While grades seem modest for a US ISR deposit, it's important to note that porosity can be a factor just as important as grade. Burke Hollow's fluvial sand/silty sand facies could compensate for the modest grade as this geology bodes well for fluid movement - a key component of ISR mining. Solutions must be able to successfully permeate the sandstone host, dissolving uranium as it percolates through the ore body, and successfully brought back to surface to maximize recovery, regardless of grades. UEC seems confident that this Burke Hollow resource is only the beginning. Very confident actually as only 30% of the property has been explored to date. Management believes further upside may be in the order of 1.8 and 7.2 MM lbs in two areas identified to the southeast of the current resource.
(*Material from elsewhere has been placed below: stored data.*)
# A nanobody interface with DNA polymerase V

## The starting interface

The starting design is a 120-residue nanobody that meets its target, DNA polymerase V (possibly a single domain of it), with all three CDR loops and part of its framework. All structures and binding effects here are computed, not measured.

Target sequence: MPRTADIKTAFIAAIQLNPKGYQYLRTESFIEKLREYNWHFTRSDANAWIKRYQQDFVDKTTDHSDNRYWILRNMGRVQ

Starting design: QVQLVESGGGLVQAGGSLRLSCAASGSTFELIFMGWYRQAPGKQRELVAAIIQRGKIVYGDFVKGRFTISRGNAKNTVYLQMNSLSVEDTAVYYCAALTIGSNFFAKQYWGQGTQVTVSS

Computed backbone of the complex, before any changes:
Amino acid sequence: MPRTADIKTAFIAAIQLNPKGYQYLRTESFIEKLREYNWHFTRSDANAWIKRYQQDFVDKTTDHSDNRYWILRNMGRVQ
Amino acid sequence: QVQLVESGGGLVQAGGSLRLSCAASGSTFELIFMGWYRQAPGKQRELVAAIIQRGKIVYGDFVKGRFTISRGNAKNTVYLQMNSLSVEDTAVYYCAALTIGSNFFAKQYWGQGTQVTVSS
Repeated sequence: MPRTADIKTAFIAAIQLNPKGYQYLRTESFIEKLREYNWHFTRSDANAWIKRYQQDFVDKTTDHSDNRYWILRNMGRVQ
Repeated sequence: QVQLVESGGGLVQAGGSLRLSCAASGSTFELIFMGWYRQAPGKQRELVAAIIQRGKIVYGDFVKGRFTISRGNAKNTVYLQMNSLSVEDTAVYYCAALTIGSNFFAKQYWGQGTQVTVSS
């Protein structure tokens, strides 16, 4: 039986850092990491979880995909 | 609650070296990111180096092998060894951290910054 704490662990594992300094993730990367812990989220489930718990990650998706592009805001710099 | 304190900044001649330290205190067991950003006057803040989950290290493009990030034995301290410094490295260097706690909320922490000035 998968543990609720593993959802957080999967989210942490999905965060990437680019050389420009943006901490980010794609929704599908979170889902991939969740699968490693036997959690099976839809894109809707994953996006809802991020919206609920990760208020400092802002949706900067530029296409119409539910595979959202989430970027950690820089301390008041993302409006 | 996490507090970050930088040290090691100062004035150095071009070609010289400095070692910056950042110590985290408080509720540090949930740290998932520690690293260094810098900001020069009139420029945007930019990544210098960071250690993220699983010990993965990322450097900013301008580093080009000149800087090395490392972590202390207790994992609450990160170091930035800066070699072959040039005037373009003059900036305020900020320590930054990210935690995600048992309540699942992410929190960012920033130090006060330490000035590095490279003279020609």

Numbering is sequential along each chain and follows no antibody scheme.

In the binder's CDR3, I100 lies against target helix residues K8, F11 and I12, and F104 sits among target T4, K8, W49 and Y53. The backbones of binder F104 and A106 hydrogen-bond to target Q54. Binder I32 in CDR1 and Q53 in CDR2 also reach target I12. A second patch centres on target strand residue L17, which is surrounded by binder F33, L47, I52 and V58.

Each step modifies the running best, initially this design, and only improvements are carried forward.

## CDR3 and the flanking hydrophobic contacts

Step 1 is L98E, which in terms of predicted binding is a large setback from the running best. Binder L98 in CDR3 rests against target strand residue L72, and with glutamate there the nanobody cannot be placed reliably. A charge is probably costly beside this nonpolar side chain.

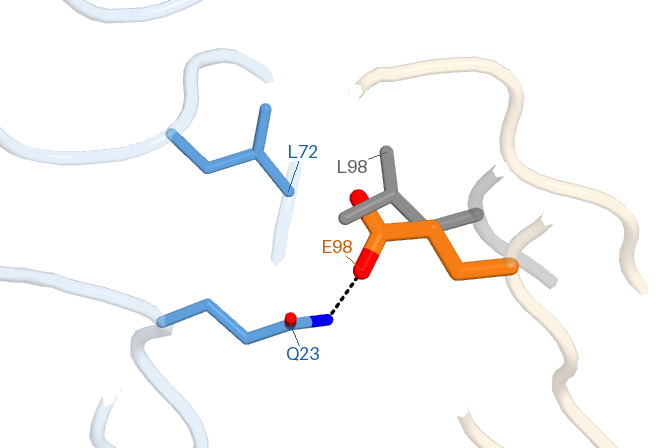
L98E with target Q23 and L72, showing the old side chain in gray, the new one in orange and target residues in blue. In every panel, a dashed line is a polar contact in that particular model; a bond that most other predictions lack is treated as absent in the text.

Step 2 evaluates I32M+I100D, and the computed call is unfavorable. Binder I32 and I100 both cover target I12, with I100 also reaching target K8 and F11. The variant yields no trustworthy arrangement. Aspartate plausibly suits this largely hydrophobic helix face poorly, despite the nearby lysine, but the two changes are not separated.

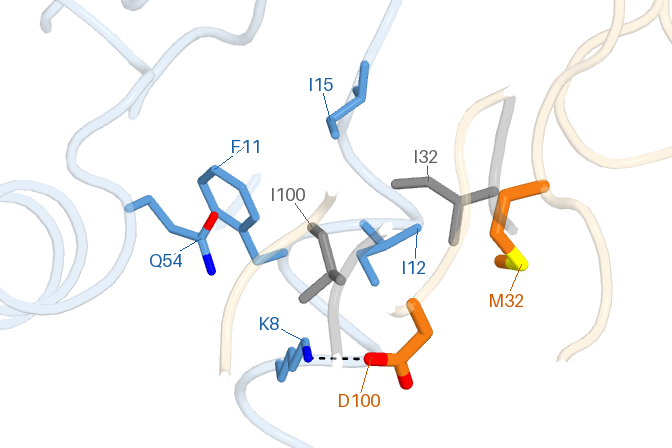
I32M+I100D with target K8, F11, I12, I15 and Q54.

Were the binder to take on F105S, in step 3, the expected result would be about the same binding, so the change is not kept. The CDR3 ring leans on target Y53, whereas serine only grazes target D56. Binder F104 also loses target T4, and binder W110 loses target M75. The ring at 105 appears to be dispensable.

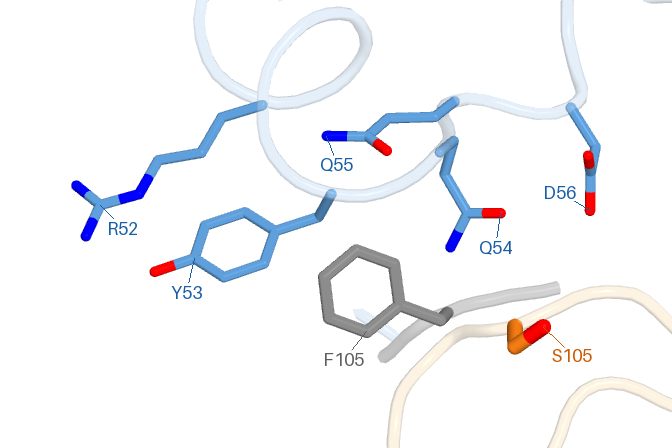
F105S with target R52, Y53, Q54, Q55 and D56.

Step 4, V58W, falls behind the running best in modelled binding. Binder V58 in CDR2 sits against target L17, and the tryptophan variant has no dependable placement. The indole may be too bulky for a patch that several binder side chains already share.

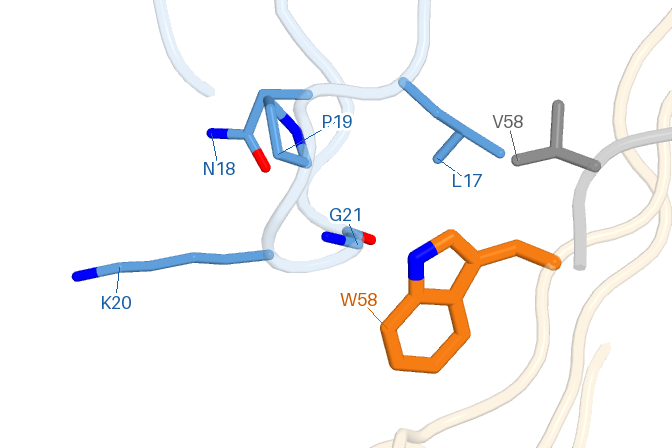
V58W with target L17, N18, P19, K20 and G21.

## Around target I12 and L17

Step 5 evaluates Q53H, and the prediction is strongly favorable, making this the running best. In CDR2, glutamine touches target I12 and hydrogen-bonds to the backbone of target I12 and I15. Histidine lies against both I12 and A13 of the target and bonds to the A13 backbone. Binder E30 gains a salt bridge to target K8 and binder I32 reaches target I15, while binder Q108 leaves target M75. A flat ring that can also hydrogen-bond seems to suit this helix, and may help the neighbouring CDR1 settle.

- Two zones identified. Drilling defined a resource of 2.89MMlbs grading 0.047% U3O8 at a 0.02% cut-off (Table 1) along a well defined red-ox boundary. The resource is split by an upper and lower zone, hosting 2.35MMlbs and 0.54MMlbs respectively. Grades were modestly better in the upper zone at 0.048% compared to 0.046% for the lower zone. Exploration began on 22-May-12 with four drill rigs. UEC added two more in June drilling a total of 39,037m in 268 holes by the end of 2012. Two rigs continue to drill.
- Resource expansion likely. Based on wide spaced drilling, well logs and mapping, management is confident that mineralization will be found elsewhere on this massive property. Only 30% of this 17,510 acre property has been drilled, and it could represent a new sub-region of the Goliad district. The company is now moving from known deposits to relatively grassroots showings and occurrences. One lease was added to the north end of this property. Management has history here with Mobile Oil, discovering a red-ox front that has yet to be followed-up.
- Moving towards development. UEC is collecting pre-operational air sampling data, and installing regional baseline monitor wells. A drainage study is complete, and several other studies are scheduled to begin in Q2/13. An ecology assessment to be completed by Q4/13. A Radioactive Material License and Mine Permit application should also begin in Q2/13.
- Valuation. We value UEC using a 10% DCF model, 1.0x multiple, and our own uranium price assumptions. UEC is 100% un-hedged, producing uranium from three units at its Palangana mine. We expect 250,000lbs production in FY/13 (year-end July), with an eventual ramp-up to steady state of 1.3MMlbs pa in FY/16. Goliad added in FY/14 will help. Total cash costs are expected to average at US$21/lb. We add resources from Burke Hollow but make no changes to our target price.